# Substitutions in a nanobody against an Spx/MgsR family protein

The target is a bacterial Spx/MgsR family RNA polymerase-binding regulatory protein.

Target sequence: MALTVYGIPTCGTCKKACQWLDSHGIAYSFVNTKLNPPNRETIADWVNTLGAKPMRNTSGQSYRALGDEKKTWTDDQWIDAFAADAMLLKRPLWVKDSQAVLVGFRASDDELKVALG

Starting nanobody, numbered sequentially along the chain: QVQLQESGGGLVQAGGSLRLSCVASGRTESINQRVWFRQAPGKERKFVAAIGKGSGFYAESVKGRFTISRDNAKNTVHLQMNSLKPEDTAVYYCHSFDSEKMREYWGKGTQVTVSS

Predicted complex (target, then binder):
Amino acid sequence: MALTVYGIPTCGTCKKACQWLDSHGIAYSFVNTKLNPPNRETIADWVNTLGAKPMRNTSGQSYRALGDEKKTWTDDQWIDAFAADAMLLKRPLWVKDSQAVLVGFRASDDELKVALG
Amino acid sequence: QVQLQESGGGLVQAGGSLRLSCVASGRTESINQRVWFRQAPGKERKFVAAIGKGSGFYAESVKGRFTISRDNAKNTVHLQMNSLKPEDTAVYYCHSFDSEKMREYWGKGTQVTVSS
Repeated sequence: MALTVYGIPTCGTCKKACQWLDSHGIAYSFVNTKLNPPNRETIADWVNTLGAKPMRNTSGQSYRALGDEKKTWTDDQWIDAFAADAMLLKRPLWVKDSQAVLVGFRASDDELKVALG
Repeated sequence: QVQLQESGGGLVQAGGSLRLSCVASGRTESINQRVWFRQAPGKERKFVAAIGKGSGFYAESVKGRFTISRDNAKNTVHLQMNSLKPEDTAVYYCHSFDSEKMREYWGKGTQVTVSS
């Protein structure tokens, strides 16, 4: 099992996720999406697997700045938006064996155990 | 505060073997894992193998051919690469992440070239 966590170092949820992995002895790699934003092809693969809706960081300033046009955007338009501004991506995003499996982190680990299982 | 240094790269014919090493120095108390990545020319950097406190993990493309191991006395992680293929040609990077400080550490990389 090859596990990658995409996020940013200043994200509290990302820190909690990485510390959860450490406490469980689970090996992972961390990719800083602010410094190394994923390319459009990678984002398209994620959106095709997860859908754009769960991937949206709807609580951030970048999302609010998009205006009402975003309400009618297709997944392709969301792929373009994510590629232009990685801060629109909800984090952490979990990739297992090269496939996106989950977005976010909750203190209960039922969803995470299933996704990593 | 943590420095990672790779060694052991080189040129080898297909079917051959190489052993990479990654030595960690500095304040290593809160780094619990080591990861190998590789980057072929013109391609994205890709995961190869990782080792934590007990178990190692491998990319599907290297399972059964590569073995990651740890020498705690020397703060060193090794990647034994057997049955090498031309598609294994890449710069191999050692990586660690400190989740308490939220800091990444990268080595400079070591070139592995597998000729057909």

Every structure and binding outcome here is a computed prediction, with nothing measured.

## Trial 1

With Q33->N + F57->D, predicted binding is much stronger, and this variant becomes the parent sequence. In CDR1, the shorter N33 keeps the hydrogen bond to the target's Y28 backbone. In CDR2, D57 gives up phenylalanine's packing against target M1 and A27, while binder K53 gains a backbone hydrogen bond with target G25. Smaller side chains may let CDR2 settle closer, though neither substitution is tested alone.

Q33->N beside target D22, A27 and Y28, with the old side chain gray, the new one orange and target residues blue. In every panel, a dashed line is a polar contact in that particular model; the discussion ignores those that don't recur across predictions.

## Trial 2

▸ ACTION ITEM:
Considering the records above, state how many lines contain the word "MALTVYGIPTCGTCKKACQWLDSHGIAYSFVNTKLNPPNRETIADWVNTLGAKPMRNTSGQSYRALGDEKKTWTDDQWIDAFAADAMLLKRPLWVKDSQAVLVGFRASDDELKVALG", with nothing else in your reply.

▸ SOLUTION TO THIS PROBLEM:
3